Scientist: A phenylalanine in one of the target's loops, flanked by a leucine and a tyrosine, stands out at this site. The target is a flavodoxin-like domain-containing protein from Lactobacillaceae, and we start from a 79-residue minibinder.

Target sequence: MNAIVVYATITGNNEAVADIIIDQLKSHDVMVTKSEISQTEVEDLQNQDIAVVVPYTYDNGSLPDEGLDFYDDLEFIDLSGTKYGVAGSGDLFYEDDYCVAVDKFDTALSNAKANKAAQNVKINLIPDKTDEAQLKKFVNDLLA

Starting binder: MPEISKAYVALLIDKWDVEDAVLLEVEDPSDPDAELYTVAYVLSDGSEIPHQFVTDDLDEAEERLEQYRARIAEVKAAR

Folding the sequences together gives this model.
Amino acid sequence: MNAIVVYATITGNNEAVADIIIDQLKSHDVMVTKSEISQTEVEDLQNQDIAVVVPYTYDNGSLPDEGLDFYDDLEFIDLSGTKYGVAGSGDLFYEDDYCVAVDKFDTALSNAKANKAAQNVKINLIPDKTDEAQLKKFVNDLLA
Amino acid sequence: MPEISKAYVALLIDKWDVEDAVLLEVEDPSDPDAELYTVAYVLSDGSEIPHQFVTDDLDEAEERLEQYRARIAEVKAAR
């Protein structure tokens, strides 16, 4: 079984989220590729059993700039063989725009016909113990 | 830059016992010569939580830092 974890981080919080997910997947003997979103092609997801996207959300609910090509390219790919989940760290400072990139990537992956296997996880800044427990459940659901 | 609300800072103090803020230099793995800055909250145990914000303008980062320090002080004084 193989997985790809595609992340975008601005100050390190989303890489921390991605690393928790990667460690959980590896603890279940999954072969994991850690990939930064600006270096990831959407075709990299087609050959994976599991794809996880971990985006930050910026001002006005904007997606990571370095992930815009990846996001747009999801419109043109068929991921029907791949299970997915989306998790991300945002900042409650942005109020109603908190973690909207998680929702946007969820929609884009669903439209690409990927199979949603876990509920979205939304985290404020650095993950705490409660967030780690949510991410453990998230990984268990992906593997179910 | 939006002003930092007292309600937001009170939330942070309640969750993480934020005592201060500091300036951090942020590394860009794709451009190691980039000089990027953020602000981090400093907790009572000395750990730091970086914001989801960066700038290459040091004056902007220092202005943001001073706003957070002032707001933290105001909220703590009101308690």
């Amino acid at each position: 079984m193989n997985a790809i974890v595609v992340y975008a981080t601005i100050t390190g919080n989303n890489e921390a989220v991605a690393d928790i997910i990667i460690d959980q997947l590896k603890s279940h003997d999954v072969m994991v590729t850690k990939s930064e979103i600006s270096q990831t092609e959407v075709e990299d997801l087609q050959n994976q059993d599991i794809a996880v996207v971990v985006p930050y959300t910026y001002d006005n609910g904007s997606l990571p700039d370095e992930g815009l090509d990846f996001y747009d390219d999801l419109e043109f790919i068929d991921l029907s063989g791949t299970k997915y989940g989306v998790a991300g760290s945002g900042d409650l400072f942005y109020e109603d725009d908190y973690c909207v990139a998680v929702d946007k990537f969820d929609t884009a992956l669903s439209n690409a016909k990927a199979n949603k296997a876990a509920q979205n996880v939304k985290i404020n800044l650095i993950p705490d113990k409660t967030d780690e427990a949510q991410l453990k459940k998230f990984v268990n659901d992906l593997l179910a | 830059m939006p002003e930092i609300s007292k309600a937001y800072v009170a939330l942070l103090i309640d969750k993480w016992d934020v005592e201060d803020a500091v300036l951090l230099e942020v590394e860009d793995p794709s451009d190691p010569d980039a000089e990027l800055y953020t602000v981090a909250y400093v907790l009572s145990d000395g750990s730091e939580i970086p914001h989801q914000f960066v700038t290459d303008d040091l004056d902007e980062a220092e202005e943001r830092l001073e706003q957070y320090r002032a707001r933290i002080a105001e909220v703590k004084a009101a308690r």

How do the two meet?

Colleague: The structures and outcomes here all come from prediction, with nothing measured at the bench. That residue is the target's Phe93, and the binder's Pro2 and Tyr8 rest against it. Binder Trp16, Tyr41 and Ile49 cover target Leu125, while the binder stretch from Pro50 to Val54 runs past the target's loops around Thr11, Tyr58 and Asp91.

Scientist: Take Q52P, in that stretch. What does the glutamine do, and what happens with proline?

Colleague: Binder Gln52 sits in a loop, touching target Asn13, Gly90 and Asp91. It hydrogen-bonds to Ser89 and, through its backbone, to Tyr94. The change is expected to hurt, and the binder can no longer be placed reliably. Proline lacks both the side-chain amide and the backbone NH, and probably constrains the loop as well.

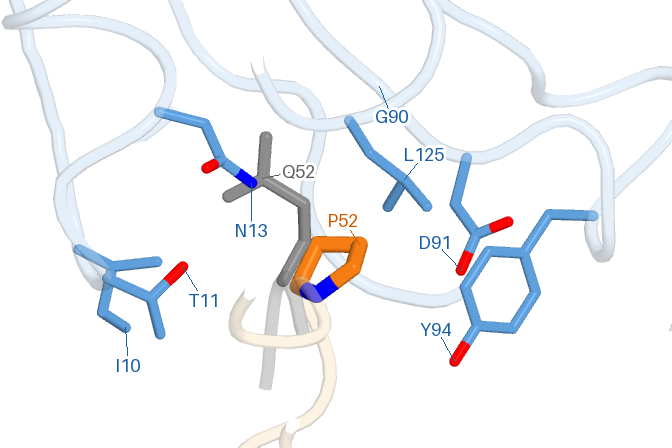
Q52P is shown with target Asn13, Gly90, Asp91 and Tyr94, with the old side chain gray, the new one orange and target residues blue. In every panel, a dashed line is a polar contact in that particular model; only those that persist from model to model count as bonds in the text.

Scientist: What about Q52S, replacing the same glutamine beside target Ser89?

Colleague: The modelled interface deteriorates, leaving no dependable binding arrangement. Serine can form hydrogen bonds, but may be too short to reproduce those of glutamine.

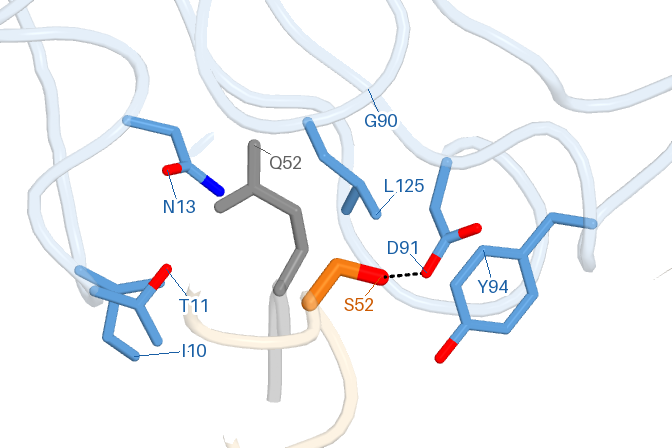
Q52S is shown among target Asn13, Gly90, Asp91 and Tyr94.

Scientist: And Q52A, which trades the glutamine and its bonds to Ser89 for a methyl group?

Exercise directions: Where does the word "from" appear in the listing? List each line that holds it.

Final answer:
Scientist: A phenylalanine in one of the target's loops, flanked by a leucine and a tyrosine, stands out at this site. The target is a flavodoxin-like domain-containing protein from Lactobacillaceae, and we start from a 79-residue minibinder.
Colleague: The structures and outcomes here all come from prediction, with nothing measured at the bench. That residue is the target's Phe93, and the binder's Pro2 and Tyr8 rest against it. Binder Trp16, Tyr41 and Ile49 cover target Leu125, while the binder stretch from Pro50 to Val54 runs past the target's loops around Thr11, Tyr58 and Asp91.
Q52P is shown with target Asn13, Gly90, Asp91 and Tyr94, with the old side chain gray, the new one orange and target residues blue. In every panel, a dashed line is a polar contact in that particular model; only those that persist from model to model count as bonds in the text.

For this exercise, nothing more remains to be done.